The afternoon walk at Witvlei revealed the remains of a once thriving ostrich industry, and the party found themselves housed in the converted hatchery! Any reservations about this situation were soon erased with the arrival of mine host, who proved highly entertaining and hospitable. The highlight of the evening was the arrival, at about 9pm, of a donkey cart drawn by 2 zebra/donkeys, en route to Swakopmund, some 500 kms away, in order to raise funds for the cancer society! Needless to say the assembled guests contributed generously, over good food and liquid refreshment, with the hardy and eloquent fundraisers. The longest day, nearly 1,000 kms to Zeerust, lay in wait and a false alarm from the thin red head man, at 4.30am, instead of 5.30, saw the group on it’s way very promptly, the next morning.

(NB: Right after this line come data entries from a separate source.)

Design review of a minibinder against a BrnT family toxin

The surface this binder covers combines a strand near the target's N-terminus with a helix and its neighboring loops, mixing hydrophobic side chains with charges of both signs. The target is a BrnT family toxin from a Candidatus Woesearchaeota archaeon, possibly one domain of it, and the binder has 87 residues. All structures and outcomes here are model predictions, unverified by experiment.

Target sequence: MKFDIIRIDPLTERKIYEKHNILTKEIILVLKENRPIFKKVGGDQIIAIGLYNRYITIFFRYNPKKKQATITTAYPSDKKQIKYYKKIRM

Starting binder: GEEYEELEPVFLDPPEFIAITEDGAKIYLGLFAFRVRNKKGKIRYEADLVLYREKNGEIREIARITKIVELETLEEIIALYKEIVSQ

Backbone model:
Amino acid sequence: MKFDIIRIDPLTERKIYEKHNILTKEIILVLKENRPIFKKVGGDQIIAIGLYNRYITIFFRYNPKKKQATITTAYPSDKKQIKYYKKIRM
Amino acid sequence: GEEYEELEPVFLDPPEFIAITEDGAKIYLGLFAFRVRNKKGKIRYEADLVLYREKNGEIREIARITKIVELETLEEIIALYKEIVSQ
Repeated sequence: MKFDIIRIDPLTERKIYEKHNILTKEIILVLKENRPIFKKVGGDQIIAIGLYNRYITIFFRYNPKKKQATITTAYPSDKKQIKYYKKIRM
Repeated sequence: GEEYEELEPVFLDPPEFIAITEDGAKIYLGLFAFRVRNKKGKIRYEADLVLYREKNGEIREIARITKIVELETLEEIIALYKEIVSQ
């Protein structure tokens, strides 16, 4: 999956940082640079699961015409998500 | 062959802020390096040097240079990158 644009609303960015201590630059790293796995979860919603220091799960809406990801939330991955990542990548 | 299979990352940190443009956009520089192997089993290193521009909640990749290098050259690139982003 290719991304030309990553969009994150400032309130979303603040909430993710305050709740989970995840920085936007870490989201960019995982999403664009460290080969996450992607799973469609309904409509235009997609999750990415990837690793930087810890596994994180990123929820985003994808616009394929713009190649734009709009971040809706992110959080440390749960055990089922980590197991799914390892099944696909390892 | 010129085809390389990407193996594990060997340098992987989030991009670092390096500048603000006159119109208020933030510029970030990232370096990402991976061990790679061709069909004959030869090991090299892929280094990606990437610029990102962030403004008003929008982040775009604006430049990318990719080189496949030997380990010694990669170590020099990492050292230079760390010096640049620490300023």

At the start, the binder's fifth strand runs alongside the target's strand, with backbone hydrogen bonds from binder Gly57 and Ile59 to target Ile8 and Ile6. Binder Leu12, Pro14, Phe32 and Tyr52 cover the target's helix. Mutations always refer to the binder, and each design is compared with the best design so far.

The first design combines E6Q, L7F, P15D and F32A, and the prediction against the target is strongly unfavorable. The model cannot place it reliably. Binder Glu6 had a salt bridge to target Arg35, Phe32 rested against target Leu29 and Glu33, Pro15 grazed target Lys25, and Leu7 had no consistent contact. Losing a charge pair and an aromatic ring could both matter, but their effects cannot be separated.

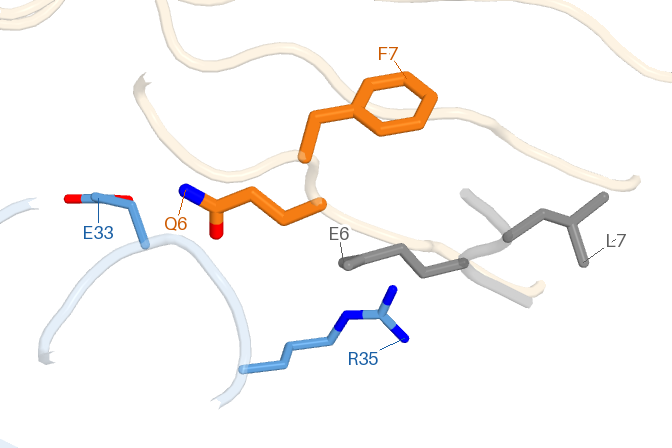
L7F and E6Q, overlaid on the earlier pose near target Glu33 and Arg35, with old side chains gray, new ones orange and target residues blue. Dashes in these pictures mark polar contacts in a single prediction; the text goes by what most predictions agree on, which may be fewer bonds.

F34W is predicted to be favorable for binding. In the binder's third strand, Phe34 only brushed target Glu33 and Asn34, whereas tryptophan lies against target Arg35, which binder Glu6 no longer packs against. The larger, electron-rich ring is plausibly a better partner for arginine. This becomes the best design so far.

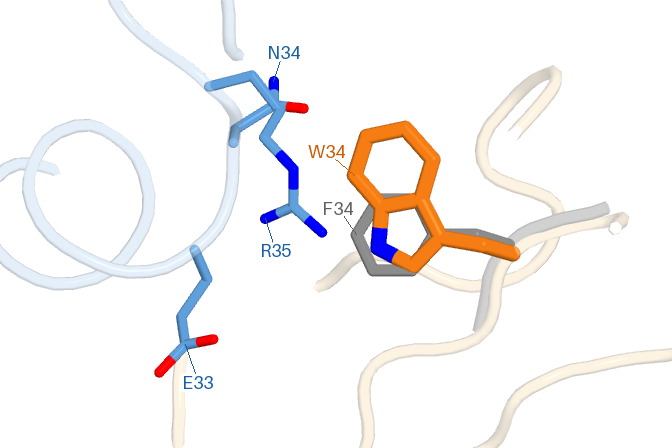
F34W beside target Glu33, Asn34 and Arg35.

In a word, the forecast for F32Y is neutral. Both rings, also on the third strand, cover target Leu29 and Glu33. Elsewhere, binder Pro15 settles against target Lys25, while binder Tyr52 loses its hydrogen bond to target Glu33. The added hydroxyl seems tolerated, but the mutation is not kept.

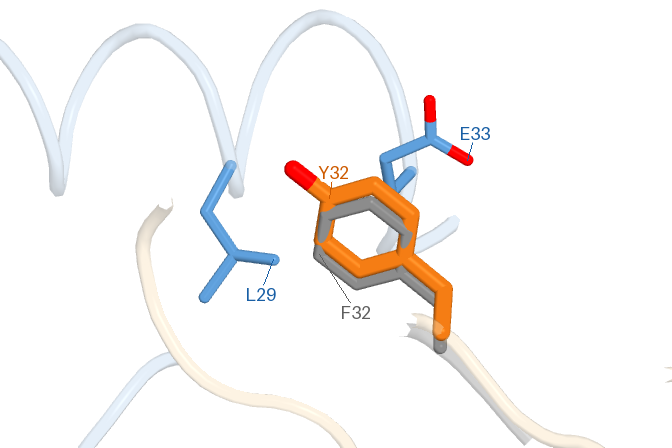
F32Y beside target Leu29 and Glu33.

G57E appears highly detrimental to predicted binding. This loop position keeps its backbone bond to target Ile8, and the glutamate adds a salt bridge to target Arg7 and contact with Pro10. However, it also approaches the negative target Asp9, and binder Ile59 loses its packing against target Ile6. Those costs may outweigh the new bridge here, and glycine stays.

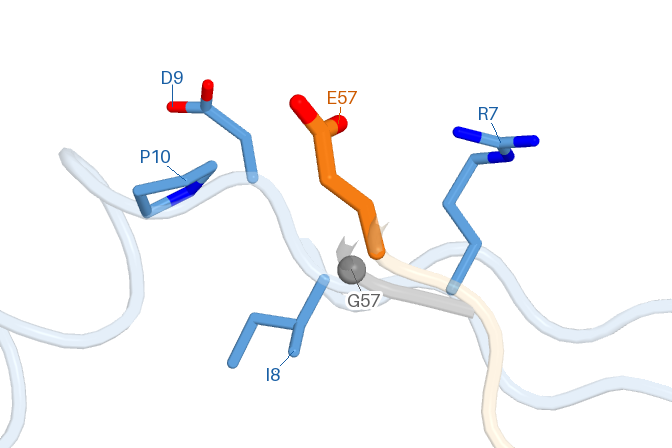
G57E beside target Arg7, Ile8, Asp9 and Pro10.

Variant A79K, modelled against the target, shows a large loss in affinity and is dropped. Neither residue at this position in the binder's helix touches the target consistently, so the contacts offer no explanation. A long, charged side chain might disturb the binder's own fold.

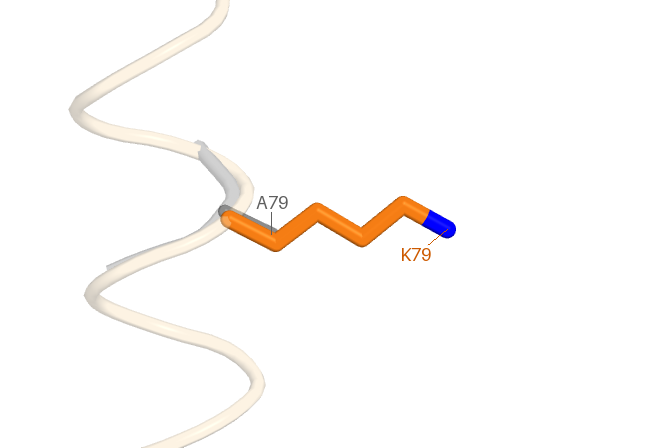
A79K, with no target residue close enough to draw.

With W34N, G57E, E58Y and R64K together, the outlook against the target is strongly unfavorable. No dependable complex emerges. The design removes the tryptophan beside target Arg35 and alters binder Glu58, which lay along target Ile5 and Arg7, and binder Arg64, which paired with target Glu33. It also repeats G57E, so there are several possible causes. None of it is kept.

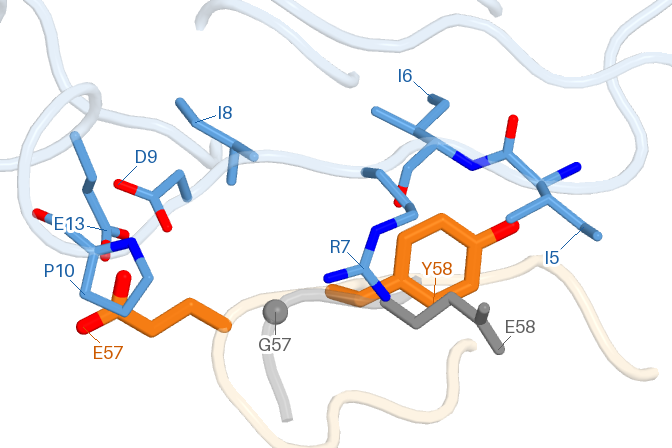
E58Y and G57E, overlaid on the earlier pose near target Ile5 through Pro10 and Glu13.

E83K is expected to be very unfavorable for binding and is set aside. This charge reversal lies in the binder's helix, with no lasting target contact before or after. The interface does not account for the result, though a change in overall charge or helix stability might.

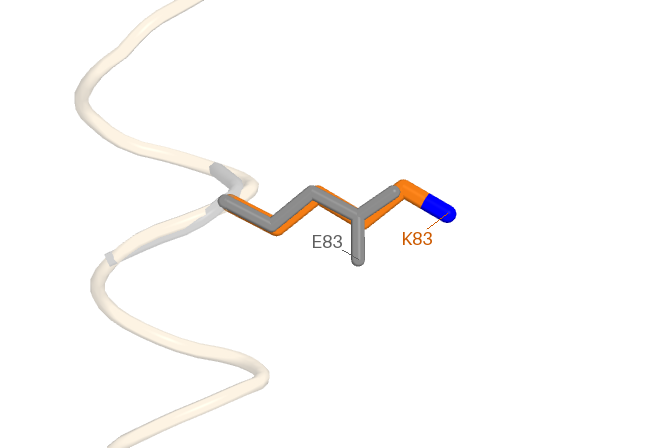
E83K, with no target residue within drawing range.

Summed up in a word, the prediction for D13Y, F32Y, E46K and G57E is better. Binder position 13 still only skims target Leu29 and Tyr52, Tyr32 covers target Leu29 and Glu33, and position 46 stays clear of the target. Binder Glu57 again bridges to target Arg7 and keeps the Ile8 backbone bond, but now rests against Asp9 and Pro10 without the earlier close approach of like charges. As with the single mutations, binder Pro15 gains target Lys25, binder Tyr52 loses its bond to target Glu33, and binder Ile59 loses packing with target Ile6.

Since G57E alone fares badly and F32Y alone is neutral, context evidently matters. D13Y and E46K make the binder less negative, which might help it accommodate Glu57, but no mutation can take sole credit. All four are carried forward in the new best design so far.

Nobody was enjoying the prospect of an all day journey, but a welcome tea break with friends and sandwiches near Ghanzi, cheered every one. The excellent trans Kgalagadi highway made the kms fly, and except for tiresome customs formalities adding over an hour, the trip in to Zeerust and ”Le Kraal” was not as irksome as expected. Out host, Mel, was up there with the best in the hospitality stakes, and regrets were expressed about having to leave after the short stop, for our last sleep at Gauteng by the mountains.

Coligny, Lichtenburg,Klerksdorp, Kroonstad, rolled by on the unfamiliar roads South East, through some productive looking enclaves, and soon after a lunch picnic break, Bethlehem hove into view once again. The up route was not repeated however, as there was still time to view the Denmar empire and Surrender Hill, on the beautiful drive to Clarens, via the scenic diversion through Fouriesburg. Much impressed by the high tech apple and cherry orchards, and the “skande” of the Boers’ capitulation in the Brandwater Basin, the jovial party prepared to celebrate for the last time. Our comfortable lodgings were again complemented by the good table served at Clementines and the remaining wine stocks were taken care of, resulting in a few lamentable lapses of decorum by certain members, who at this stage, shall remain unnamed!

An easy run down to Pietermaritzburg, after some indulgence in the tempting shopping fare in Clarens, through more beautiful scenery, resulted in the regretful return to reality, with fond farewells bade, as the team disbanded for respective home climes.